• REQUIREMENT:
Retype the records below from their first line through the line containing "Modeller: They bring", and include nothing else.

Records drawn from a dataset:

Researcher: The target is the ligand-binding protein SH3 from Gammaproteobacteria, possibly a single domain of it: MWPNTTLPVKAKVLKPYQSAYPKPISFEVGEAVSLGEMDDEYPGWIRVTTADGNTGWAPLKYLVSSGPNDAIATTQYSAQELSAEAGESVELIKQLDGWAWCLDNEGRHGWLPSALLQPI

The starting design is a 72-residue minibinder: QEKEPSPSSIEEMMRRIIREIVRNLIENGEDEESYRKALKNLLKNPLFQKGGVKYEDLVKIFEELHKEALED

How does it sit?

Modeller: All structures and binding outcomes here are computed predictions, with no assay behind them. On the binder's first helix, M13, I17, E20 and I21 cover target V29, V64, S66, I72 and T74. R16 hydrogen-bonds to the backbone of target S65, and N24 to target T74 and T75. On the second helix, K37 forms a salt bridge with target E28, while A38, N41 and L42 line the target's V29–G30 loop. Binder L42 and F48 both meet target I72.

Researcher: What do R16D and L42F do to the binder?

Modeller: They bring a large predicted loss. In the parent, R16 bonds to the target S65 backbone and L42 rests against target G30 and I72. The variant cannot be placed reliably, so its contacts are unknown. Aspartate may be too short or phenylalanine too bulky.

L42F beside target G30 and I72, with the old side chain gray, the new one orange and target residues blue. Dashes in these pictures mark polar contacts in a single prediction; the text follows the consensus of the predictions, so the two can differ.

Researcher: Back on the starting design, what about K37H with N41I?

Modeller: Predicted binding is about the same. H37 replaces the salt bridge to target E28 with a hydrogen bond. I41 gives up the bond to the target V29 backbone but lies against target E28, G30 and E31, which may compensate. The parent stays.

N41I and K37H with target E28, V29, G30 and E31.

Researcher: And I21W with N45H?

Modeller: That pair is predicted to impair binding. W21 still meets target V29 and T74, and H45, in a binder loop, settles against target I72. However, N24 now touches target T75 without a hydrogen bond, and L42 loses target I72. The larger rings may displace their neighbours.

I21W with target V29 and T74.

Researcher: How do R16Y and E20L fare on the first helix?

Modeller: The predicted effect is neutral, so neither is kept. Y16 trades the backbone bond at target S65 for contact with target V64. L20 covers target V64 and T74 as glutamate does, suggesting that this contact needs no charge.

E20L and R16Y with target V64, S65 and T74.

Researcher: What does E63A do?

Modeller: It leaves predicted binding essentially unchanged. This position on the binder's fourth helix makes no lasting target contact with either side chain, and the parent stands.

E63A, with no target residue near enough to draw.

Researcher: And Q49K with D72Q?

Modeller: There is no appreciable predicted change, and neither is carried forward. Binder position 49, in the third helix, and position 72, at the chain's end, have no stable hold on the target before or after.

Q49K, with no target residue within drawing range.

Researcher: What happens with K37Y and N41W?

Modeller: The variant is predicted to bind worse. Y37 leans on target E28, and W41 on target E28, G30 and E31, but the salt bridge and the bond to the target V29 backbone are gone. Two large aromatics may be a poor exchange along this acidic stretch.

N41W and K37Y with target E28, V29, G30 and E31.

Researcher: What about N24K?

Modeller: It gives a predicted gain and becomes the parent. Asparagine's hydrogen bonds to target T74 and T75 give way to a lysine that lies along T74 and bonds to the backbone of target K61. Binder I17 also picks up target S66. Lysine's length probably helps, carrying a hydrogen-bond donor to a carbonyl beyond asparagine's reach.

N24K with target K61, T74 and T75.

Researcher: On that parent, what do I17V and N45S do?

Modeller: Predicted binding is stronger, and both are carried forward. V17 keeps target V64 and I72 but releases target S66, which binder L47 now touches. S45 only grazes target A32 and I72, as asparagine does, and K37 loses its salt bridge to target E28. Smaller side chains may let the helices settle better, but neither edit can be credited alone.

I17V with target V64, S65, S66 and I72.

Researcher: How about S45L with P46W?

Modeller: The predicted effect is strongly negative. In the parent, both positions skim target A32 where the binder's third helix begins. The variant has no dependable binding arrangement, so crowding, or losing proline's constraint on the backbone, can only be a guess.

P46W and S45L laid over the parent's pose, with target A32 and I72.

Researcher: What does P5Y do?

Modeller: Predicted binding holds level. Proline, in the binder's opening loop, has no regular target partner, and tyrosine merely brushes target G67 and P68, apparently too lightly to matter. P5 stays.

• SOLUTION BELOW:
Researcher: The target is the ligand-binding protein SH3 from Gammaproteobacteria, possibly a single domain of it: MWPNTTLPVKAKVLKPYQSAYPKPISFEVGEAVSLGEMDDEYPGWIRVTTADGNTGWAPLKYLVSSGPNDAIATTQYSAQELSAEAGESVELIKQLDGWAWCLDNEGRHGWLPSALLQPI

The starting design is a 72-residue minibinder: QEKEPSPSSIEEMMRRIIREIVRNLIENGEDEESYRKALKNLLKNPLFQKGGVKYEDLVKIFEELHKEALED

How does it sit?

Modeller: All structures and binding outcomes here are computed predictions, with no assay behind them. On the binder's first helix, M13, I17, E20 and I21 cover target V29, V64, S66, I72 and T74. R16 hydrogen-bonds to the backbone of target S65, and N24 to target T74 and T75. On the second helix, K37 forms a salt bridge with target E28, while A38, N41 and L42 line the target's V29–G30 loop. Binder L42 and F48 both meet target I72.

Researcher: What do R16D and L42F do to the binder?

Modeller: They bring a large predicted loss. In the parent, R16 bonds to the target S65 backbone and L42 rests against target G30 and I72. The variant cannot be placed reliably, so its contacts are unknown. Aspartate may be too short or phenylalanine too bulky.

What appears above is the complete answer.